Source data
━━━━━━━━━━━━━━━━

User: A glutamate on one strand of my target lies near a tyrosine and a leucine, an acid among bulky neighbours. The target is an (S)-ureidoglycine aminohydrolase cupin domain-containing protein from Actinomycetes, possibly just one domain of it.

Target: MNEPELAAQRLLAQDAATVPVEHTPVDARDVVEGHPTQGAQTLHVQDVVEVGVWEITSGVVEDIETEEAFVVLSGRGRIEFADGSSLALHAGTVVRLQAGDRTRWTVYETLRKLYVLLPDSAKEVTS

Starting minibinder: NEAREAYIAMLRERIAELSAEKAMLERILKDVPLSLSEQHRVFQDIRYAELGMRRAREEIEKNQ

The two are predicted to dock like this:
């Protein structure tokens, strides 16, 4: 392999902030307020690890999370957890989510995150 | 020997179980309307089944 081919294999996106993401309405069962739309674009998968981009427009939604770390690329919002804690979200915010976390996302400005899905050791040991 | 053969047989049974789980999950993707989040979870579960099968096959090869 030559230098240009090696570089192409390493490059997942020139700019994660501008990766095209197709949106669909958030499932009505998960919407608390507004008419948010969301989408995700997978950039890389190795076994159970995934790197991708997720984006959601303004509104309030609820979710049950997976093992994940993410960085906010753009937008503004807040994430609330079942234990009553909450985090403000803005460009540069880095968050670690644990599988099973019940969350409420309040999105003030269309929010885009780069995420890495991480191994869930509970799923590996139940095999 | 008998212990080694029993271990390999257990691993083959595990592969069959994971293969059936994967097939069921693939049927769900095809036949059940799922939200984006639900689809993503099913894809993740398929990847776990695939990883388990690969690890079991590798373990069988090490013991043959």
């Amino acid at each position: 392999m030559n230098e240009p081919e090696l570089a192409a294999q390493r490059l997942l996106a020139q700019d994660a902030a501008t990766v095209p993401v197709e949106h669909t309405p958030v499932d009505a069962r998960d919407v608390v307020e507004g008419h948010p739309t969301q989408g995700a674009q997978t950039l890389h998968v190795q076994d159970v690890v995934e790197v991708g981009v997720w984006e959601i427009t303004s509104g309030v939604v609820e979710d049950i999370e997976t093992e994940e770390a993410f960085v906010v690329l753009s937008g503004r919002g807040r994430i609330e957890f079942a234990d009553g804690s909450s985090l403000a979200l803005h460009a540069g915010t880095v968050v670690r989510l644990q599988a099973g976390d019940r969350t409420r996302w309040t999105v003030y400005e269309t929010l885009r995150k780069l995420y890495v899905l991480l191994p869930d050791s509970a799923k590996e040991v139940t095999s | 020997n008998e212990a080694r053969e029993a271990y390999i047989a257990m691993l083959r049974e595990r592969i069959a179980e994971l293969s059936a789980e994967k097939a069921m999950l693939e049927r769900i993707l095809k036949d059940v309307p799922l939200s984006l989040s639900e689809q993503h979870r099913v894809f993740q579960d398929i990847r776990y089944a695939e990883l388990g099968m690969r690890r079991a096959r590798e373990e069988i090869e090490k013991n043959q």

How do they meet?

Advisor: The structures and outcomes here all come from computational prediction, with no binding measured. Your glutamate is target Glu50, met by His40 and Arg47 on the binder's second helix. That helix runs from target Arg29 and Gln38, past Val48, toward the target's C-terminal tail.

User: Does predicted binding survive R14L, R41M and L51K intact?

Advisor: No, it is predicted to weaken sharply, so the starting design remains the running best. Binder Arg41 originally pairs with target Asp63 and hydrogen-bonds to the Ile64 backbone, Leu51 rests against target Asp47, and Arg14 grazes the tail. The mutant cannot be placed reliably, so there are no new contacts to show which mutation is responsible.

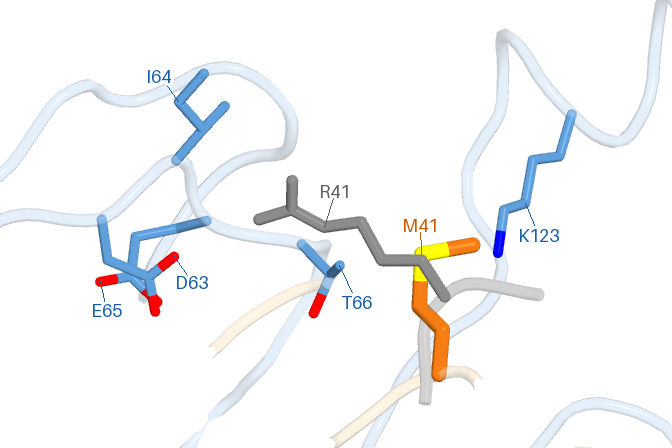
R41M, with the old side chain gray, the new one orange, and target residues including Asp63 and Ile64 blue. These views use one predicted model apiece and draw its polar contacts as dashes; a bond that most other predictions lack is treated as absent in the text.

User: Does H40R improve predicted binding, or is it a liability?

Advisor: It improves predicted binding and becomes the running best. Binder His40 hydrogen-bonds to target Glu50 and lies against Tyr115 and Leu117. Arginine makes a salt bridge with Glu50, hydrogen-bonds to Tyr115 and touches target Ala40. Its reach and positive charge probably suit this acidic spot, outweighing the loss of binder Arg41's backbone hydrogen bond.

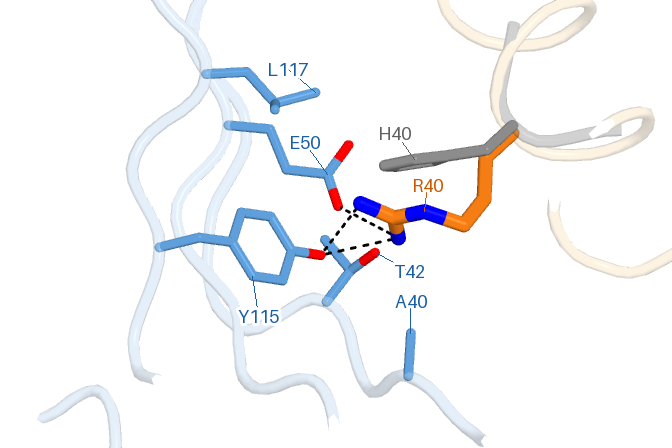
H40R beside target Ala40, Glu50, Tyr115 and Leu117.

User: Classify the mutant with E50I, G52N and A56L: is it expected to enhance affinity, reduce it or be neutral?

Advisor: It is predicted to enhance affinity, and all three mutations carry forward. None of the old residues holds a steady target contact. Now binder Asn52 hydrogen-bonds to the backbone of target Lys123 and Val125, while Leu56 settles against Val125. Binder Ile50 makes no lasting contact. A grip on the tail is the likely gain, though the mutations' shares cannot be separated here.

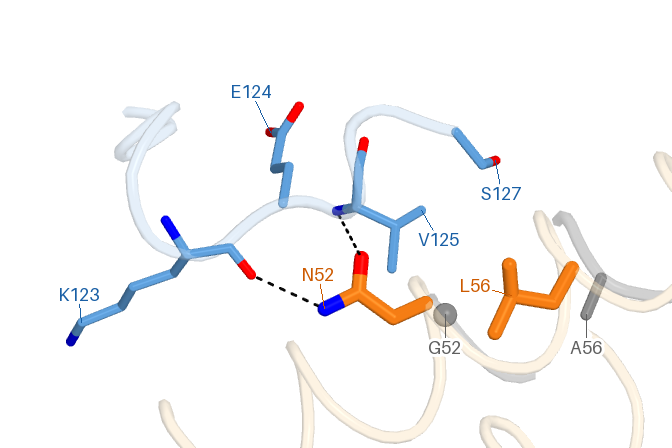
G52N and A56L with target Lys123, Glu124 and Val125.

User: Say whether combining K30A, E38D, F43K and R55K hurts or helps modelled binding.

━━━━━━━━━━━━━━━━

(Exercise objective)
When you copy the entries, keep every word exactly as it stands and drop any pictures.

(Solution to this task)
User: A glutamate on one strand of my target lies near a tyrosine and a leucine, an acid among bulky neighbours. The target is an (S)-ureidoglycine aminohydrolase cupin domain-containing protein from Actinomycetes, possibly just one domain of it.

Target: MNEPELAAQRLLAQDAATVPVEHTPVDARDVVEGHPTQGAQTLHVQDVVEVGVWEITSGVVEDIETEEAFVVLSGRGRIEFADGSSLALHAGTVVRLQAGDRTRWTVYETLRKLYVLLPDSAKEVTS

Starting minibinder: NEAREAYIAMLRERIAELSAEKAMLERILKDVPLSLSEQHRVFQDIRYAELGMRRAREEIEKNQ

The two are predicted to dock like this:
């Protein structure tokens, strides 16, 4: 392999902030307020690890999370957890989510995150 | 020997179980309307089944 081919294999996106993401309405069962739309674009998968981009427009939604770390690329919002804690979200915010976390996302400005899905050791040991 | 053969047989049974789980999950993707989040979870579960099968096959090869 030559230098240009090696570089192409390493490059997942020139700019994660501008990766095209197709949106669909958030499932009505998960919407608390507004008419948010969301989408995700997978950039890389190795076994159970995934790197991708997720984006959601303004509104309030609820979710049950997976093992994940993410960085906010753009937008503004807040994430609330079942234990009553909450985090403000803005460009540069880095968050670690644990599988099973019940969350409420309040999105003030269309929010885009780069995420890495991480191994869930509970799923590996139940095999 | 008998212990080694029993271990390999257990691993083959595990592969069959994971293969059936994967097939069921693939049927769900095809036949059940799922939200984006639900689809993503099913894809993740398929990847776990695939990883388990690969690890079991590798373990069988090490013991043959």
């Amino acid at each position: 392999m030559n230098e240009p081919e090696l570089a192409a294999q390493r490059l997942l996106a020139q700019d994660a902030a501008t990766v095209p993401v197709e949106h669909t309405p958030v499932d009505a069962r998960d919407v608390v307020e507004g008419h948010p739309t969301q989408g995700a674009q997978t950039l890389h998968v190795q076994d159970v690890v995934e790197v991708g981009v997720w984006e959601i427009t303004s509104g309030v939604v609820e979710d049950i999370e997976t093992e994940e770390a993410f960085v906010v690329l753009s937008g503004r919002g807040r994430i609330e957890f079942a234990d009553g804690s909450s985090l403000a979200l803005h460009a540069g915010t880095v968050v670690r989510l644990q599988a099973g976390d019940r969350t409420r996302w309040t999105v003030y400005e269309t929010l885009r995150k780069l995420y890495v899905l991480l191994p869930d050791s509970a799923k590996e040991v139940t095999s | 020997n008998e212990a080694r053969e029993a271990y390999i047989a257990m691993l083959r049974e595990r592969i069959a179980e994971l293969s059936a789980e994967k097939a069921m999950l693939e049927r769900i993707l095809k036949d059940v309307p799922l939200s984006l989040s639900e689809q993503h979870r099913v894809f993740q579960d398929i990847r776990y089944a695939e990883l388990g099968m690969r690890r079991a096959r590798e373990e069988i090869e090490k013991n043959q």

How do they meet?

Advisor: The structures and outcomes here all come from computational prediction, with no binding measured. Your glutamate is target Glu50, met by His40 and Arg47 on the binder's second helix. That helix runs from target Arg29 and Gln38, past Val48, toward the target's C-terminal tail.

User: Does predicted binding survive R14L, R41M and L51K intact?

Advisor: No, it is predicted to weaken sharply, so the starting design remains the running best. Binder Arg41 originally pairs with target Asp63 and hydrogen-bonds to the Ile64 backbone, Leu51 rests against target Asp47, and Arg14 grazes the tail. The mutant cannot be placed reliably, so there are no new contacts to show which mutation is responsible.

R41M, with the old side chain gray, the new one orange, and target residues including Asp63 and Ile64 blue. These views use one predicted model apiece and draw its polar contacts as dashes; a bond that most other predictions lack is treated as absent in the text.

User: Does H40R improve predicted binding, or is it a liability?

Advisor: It improves predicted binding and becomes the running best. Binder His40 hydrogen-bonds to target Glu50 and lies against Tyr115 and Leu117. Arginine makes a salt bridge with Glu50, hydrogen-bonds to Tyr115 and touches target Ala40. Its reach and positive charge probably suit this acidic spot, outweighing the loss of binder Arg41's backbone hydrogen bond.

H40R beside target Ala40, Glu50, Tyr115 and Leu117.

User: Classify the mutant with E50I, G52N and A56L: is it expected to enhance affinity, reduce it or be neutral?

Advisor: It is predicted to enhance affinity, and all three mutations carry forward. None of the old residues holds a steady target contact. Now binder Asn52 hydrogen-bonds to the backbone of target Lys123 and Val125, while Leu56 settles against Val125. Binder Ile50 makes no lasting contact. A grip on the tail is the likely gain, though the mutations' shares cannot be separated here.

G52N and A56L with target Lys123, Glu124 and Val125.

User: Say whether combining K30A, E38D, F43K and R55K hurts or helps modelled binding.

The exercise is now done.